On 15 April 2020, Devsisters announced that Cookie Wars would shut the game down in the following month.

====Cookie Run: Puzzle World====
Cookie Run: Puzzle World (formerly named Cookie Run: JellyPop and Hello! Brave Cookies) is a match-three puzzle game by Devsisters. The game was soft-launched in May 2019 and introduced to international users first to get feedback. It was later officially released in January 2020 worldwide.

Cookie Run: Puzzle World underwent several name changes since its beta release. The current name was adopted on 26 July 2020.

==== Cookie Run: OvenSmash ====
Cookie Run: OvenSmash was announced in 2025 as a 3D fighter and MOBA was coming to mobile devices.
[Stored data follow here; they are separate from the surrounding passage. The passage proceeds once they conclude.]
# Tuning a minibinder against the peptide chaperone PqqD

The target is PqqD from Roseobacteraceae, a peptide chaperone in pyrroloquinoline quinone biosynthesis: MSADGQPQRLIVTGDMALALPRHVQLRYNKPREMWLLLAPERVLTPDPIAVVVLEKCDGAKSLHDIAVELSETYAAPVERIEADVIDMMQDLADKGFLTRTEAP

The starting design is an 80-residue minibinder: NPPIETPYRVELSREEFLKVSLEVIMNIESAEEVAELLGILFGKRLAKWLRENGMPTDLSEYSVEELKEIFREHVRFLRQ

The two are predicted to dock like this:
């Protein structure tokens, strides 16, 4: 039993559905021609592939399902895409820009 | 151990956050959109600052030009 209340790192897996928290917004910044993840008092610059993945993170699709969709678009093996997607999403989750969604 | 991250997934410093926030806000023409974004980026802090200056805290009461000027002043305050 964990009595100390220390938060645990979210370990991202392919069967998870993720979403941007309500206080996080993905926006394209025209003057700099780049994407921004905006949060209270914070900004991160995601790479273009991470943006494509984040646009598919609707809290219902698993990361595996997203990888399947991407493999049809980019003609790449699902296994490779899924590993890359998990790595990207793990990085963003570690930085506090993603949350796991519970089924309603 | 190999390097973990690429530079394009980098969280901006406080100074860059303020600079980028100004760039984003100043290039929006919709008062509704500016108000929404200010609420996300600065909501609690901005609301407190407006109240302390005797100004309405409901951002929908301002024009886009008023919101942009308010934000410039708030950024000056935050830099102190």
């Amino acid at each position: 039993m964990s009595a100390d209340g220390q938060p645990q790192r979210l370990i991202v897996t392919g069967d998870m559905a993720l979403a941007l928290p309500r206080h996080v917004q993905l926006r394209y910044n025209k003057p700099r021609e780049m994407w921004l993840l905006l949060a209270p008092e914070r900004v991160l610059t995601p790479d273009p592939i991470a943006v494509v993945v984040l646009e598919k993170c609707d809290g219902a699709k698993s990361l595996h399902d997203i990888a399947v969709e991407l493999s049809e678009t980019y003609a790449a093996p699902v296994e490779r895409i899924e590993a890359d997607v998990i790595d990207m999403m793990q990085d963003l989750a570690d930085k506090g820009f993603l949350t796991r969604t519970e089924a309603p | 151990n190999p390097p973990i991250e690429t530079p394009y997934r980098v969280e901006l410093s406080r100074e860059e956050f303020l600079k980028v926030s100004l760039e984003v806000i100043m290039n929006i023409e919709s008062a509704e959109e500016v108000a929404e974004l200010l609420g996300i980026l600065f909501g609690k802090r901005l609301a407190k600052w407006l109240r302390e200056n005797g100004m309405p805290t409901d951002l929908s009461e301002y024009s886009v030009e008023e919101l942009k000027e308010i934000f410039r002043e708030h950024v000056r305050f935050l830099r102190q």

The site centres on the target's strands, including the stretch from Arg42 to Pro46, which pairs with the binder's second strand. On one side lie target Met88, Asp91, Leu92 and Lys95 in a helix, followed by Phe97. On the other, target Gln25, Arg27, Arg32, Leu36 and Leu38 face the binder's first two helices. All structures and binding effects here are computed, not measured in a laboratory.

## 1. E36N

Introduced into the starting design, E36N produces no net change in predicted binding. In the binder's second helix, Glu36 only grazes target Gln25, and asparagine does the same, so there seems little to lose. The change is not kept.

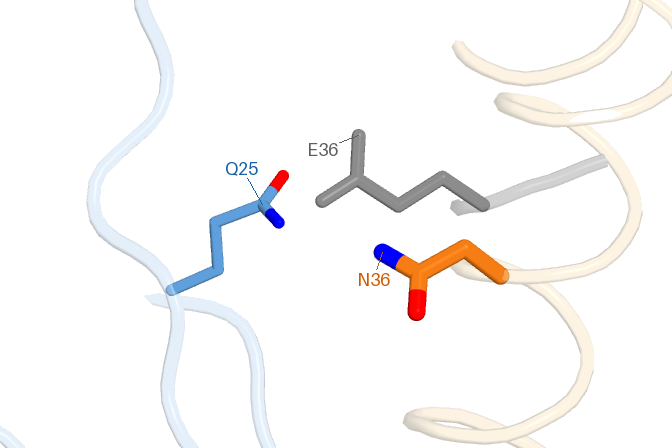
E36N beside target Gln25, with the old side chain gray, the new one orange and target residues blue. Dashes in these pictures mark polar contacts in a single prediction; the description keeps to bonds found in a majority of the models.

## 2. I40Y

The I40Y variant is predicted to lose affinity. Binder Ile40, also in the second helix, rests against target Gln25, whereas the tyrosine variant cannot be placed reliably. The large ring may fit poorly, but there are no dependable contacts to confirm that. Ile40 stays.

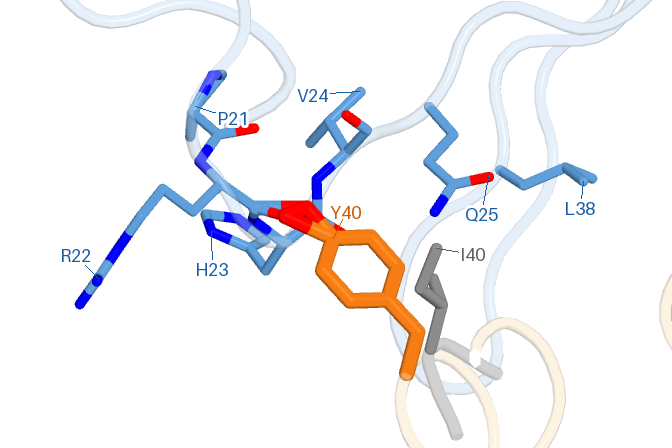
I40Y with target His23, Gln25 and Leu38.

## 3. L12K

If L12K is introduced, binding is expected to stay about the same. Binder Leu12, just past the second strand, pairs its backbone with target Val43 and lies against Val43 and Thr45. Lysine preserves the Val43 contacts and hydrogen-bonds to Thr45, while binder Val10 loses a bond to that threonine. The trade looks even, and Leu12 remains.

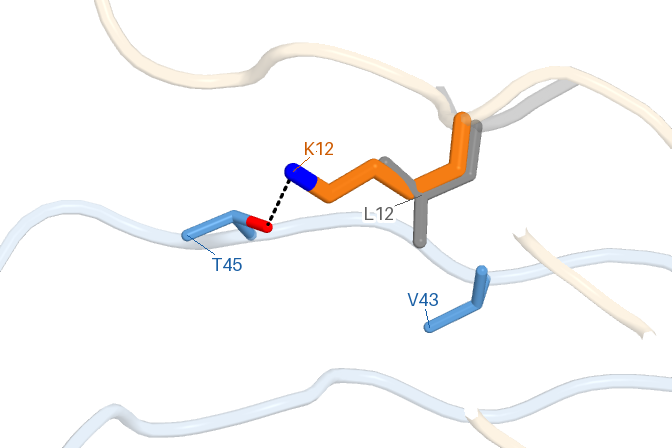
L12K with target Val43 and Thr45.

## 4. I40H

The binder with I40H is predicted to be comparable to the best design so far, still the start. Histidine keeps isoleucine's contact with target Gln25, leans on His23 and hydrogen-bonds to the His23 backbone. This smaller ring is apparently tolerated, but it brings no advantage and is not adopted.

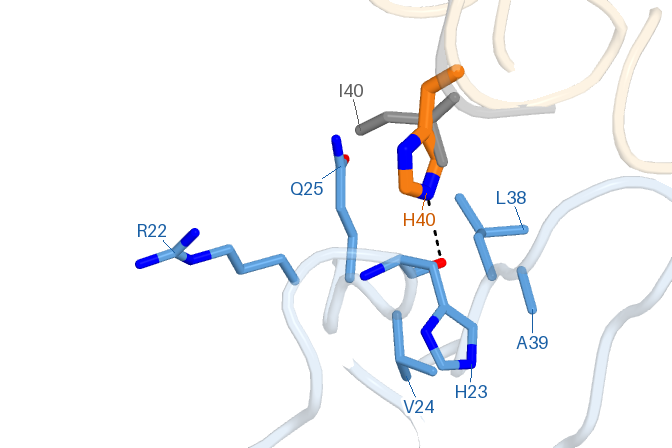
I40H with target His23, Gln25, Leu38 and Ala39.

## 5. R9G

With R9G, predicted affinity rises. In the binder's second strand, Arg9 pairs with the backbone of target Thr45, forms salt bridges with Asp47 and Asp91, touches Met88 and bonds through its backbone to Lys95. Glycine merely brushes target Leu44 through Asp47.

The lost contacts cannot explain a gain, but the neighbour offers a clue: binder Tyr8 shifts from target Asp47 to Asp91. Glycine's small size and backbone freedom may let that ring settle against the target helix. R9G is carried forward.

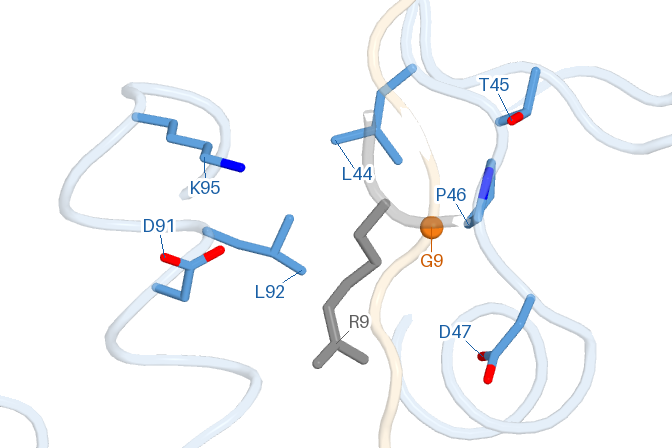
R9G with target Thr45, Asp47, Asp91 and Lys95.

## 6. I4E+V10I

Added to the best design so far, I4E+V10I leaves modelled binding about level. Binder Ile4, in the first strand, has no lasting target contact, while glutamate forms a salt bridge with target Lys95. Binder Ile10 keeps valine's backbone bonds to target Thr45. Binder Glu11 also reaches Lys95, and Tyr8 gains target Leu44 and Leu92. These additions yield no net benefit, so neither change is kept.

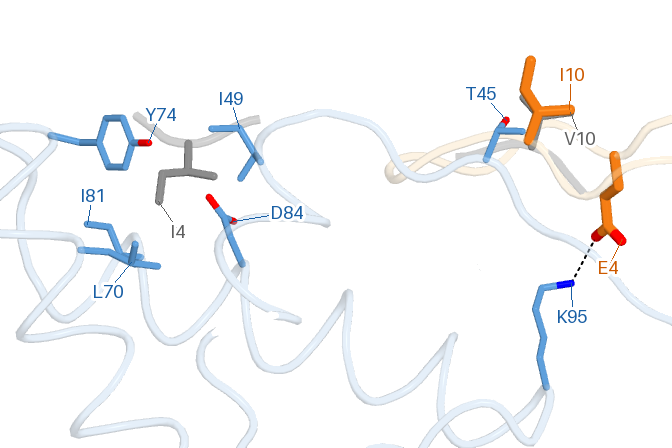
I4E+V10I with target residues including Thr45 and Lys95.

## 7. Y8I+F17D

It was released on March 26, 2026, and is available on the iOS App Store and Google Play.

==== Cookie Run: The Darkest Night ====
Cookie Run: The Darkest Night is a VR roguelike adventure game for the Meta Quest, with its first chapter releasing on 30 November 2023.

==== Cookie Run: India ====
Cookie Run: India, a reworked version of Cookie Run for Kakao exclusive to India, was released on December 11, 2024, and is published by Krafton.

==== Cookie Run: Crumble ====
Cookie Run: Crumble is an Idle RPG game released on July 30, 2026, by Devsisters.

==== Cookie Run: New World ====
Cookie Run: New World was announced on March 20, 2026, as an open-world adventure game for mobile, consoles and PC. The game is set to be released in 2029.

==Reception==
The Cookie Run series as a whole has received success domestically and internationally. The original OvenBreak was downloaded over 10 million times and was ranked as the most popular free app on the App Store in 20 countries by 2012. Cookie Run for LINE has ranked #1 in Thailand and #4 in Taiwan for sales in 2014, while seeing over 2.9 million daily users on Kakao in Korea in 2013. Cookie Run: OvenBreak made it in Apple's Best of 2017 for the top 10 most-downloaded free iPhone and iPad games. The game was also in the top 20 free iPhone games in 2017 in South East Asia. Cookie Run: Kingdom was the Grand Prize winner of the 2021 Korea Game Awards with the Best Game of the Year Award and the Character Award of the Year. In Google Play's Best of 2021 for Korea, it was chosen as a winner for Best Game of the Year and User's Choice of 2021. In Korea and Thailand, it won Best Competitive; and in Hong Kong and Taiwan, Best Game Changers. In 2022, Cookie Run: Kingdom won the Pocket Gamer People's Choice award. "Cookie Run: Kingdom" released in the Chinese market in 2023, ranked second on the Chinese Apple App Store popularity rankings about an hour after the official service began.'Cookie Run: Tower of Adventures' won two awards, including '2024 Best Game of the Year' selected by Google Play and the top award in the 'PC Games of the Year' category in 82 countries including Korea and the United States. In 2025, the Cookie Run IP was recognized as a brand with over 200 million global users across 243 countries worldwide, and won the ‘2025 Customer Trust Premium Brand Award’ award in the IP Franchise category.